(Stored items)
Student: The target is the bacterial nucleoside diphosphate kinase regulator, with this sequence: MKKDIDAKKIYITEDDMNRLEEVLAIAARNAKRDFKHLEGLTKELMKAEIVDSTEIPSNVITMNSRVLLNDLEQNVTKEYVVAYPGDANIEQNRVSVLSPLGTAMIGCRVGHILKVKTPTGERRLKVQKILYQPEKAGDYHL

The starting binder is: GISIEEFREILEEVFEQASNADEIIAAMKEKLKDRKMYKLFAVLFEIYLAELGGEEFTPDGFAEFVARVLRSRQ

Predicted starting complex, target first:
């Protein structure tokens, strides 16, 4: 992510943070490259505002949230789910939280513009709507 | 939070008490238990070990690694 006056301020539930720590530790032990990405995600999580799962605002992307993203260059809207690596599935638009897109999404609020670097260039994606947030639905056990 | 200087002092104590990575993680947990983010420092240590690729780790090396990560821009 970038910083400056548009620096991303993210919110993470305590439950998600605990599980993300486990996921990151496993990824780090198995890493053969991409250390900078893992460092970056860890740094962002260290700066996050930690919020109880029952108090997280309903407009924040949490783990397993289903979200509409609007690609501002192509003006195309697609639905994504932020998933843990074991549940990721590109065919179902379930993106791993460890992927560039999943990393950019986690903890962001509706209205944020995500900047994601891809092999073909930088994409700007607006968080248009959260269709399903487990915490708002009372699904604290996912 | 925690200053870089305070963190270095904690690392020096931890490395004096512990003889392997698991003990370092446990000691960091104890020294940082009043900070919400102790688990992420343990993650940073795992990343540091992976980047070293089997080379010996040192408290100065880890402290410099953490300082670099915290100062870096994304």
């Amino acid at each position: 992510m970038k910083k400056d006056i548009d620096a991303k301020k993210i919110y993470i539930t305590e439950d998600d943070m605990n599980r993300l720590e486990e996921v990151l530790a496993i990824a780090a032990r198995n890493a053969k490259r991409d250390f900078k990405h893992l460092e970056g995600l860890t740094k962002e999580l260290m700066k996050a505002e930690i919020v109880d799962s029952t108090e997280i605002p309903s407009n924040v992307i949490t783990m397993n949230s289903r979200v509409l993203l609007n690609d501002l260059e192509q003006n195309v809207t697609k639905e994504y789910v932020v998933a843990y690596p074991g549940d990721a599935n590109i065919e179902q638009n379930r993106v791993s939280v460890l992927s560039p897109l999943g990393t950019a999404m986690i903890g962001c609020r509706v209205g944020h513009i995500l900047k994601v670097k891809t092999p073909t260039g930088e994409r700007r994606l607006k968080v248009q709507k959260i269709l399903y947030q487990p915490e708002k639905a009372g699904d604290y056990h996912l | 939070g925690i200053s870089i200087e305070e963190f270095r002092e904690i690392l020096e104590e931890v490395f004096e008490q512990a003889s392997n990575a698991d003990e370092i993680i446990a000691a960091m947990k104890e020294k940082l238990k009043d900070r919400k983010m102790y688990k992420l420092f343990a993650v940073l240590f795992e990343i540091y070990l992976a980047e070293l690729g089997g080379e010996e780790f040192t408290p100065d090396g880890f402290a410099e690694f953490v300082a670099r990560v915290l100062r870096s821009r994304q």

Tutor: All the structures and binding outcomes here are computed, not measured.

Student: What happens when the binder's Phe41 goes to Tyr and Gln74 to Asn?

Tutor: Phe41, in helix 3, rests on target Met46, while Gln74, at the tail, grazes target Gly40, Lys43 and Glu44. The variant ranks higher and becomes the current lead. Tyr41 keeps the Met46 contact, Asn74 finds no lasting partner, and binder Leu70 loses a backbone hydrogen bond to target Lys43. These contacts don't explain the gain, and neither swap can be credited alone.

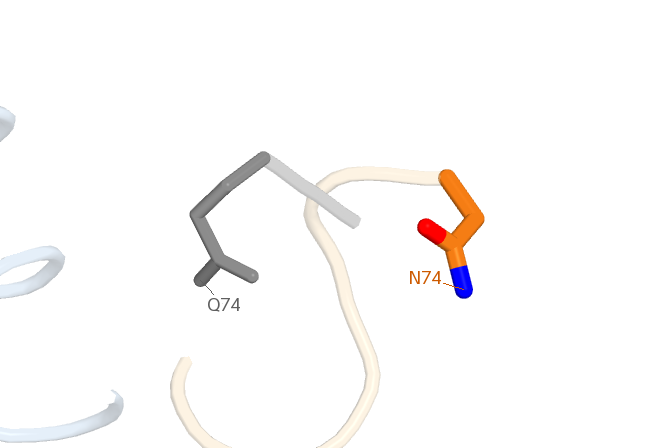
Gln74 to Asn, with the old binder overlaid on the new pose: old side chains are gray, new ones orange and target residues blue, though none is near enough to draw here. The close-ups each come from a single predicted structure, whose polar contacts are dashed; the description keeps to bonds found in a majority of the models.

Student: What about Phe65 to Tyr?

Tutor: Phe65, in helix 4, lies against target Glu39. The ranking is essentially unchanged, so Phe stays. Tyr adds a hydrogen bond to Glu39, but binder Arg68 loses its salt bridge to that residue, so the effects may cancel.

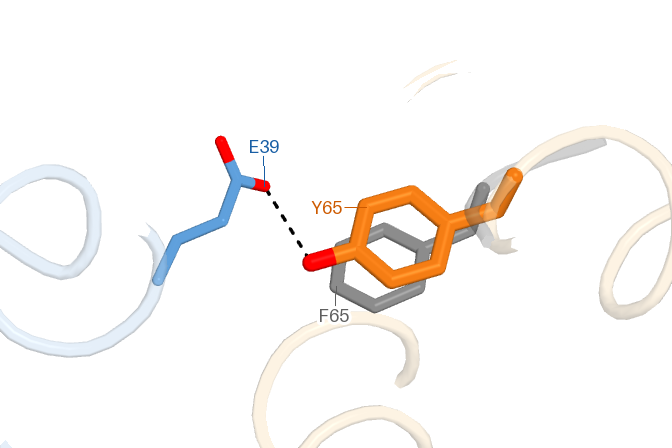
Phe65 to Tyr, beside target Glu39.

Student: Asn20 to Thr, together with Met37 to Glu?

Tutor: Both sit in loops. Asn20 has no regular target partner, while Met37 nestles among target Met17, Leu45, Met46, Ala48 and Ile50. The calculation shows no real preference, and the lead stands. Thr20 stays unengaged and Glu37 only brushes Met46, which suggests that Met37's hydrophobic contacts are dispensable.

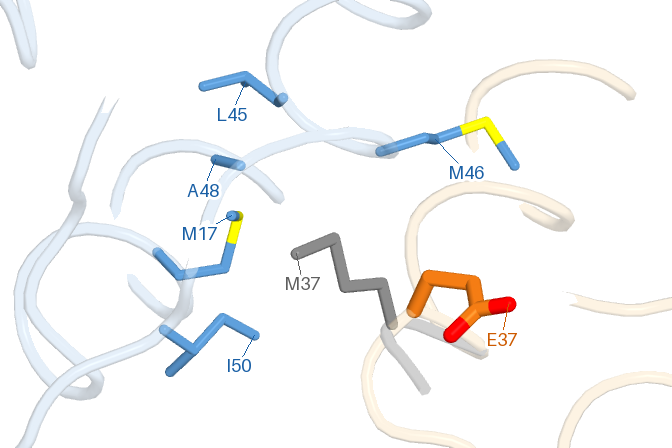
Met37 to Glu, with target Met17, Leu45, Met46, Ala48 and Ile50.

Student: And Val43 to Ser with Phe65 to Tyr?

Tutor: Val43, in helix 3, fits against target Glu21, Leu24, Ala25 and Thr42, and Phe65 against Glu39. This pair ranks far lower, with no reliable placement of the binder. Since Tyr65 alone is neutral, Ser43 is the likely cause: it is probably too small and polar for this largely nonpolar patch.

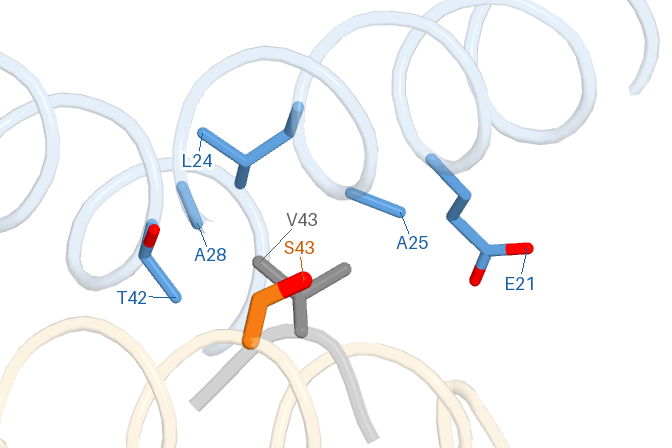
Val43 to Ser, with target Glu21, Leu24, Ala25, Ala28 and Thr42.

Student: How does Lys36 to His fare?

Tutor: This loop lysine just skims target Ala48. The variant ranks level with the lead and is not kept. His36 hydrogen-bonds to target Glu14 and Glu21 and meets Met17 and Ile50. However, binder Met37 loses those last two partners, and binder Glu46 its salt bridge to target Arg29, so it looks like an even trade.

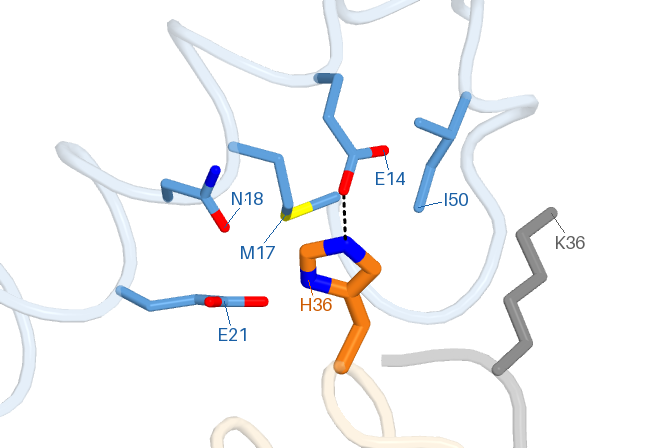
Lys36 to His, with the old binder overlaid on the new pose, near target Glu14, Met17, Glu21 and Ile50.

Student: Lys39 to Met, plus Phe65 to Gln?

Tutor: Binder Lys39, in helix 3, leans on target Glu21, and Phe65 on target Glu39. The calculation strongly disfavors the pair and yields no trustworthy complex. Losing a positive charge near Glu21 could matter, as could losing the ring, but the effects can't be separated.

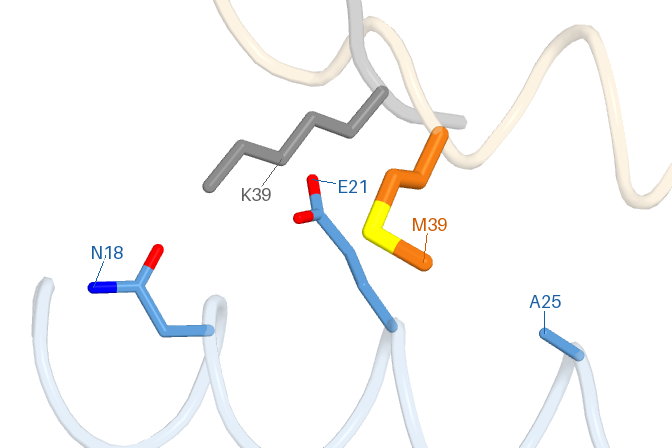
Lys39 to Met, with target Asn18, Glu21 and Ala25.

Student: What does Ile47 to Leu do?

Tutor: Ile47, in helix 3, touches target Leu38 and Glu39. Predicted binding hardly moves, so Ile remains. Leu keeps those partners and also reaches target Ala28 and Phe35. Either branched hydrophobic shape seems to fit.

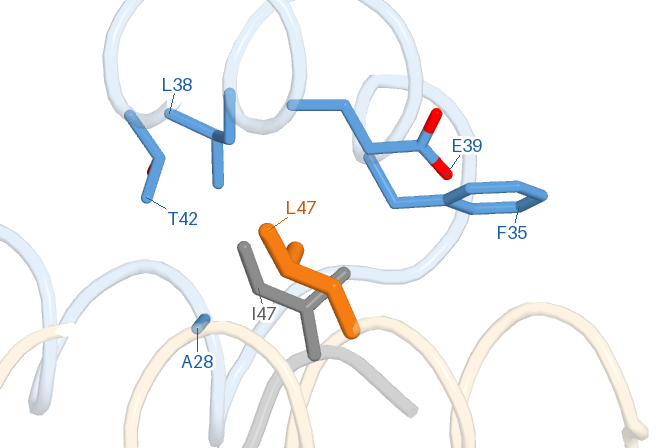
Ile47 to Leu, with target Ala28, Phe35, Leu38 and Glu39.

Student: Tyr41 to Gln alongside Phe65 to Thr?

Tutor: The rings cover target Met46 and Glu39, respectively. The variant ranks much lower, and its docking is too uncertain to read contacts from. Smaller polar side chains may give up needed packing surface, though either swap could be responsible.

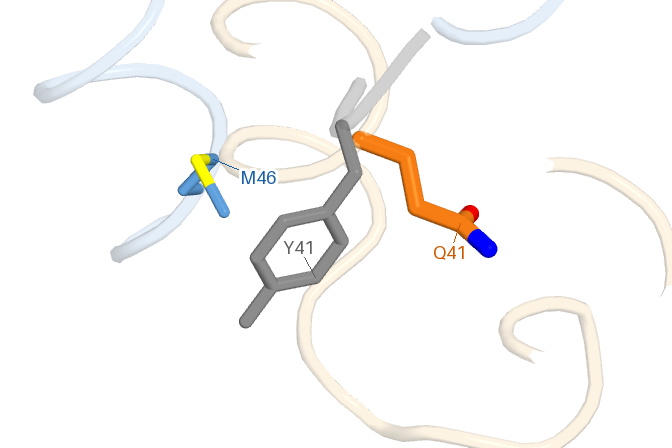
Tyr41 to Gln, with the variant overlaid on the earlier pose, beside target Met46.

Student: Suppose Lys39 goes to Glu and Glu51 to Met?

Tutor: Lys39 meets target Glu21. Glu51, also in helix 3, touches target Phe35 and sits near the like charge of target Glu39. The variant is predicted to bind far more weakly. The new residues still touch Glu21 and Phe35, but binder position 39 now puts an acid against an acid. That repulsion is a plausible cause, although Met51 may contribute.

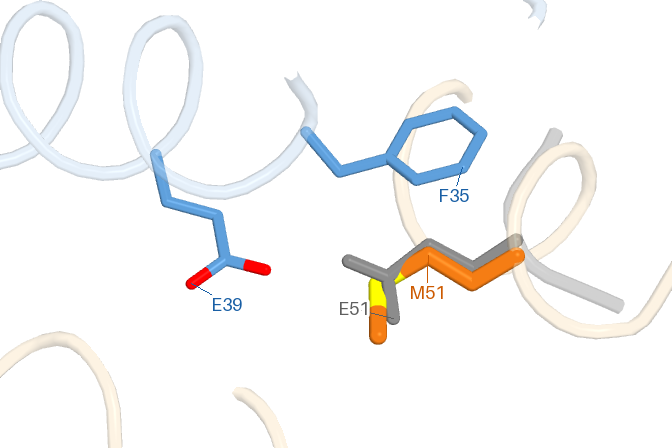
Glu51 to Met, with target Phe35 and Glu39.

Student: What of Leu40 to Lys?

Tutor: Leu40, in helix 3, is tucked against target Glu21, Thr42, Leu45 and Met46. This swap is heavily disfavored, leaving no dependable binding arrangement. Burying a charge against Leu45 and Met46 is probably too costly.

◆ **WHAT IS BEING ASKED**: The answer must consist of every line above that holds the string "hydrophobic", copied exactly.

◆ **TASK RESPONSE**:
Tutor: Both sit in loops. Asn20 has no regular target partner, while Met37 nestles among target Met17, Leu45, Met46, Ala48 and Ile50. The calculation shows no real preference, and the lead stands. Thr20 stays unengaged and Glu37 only brushes Met46, which suggests that Met37's hydrophobic contacts are dispensable.
Tutor: Ile47, in helix 3, touches target Leu38 and Glu39. Predicted binding hardly moves, so Ile remains. Leu keeps those partners and also reaches target Ala28 and Phe35. Either branched hydrophobic shape seems to fit.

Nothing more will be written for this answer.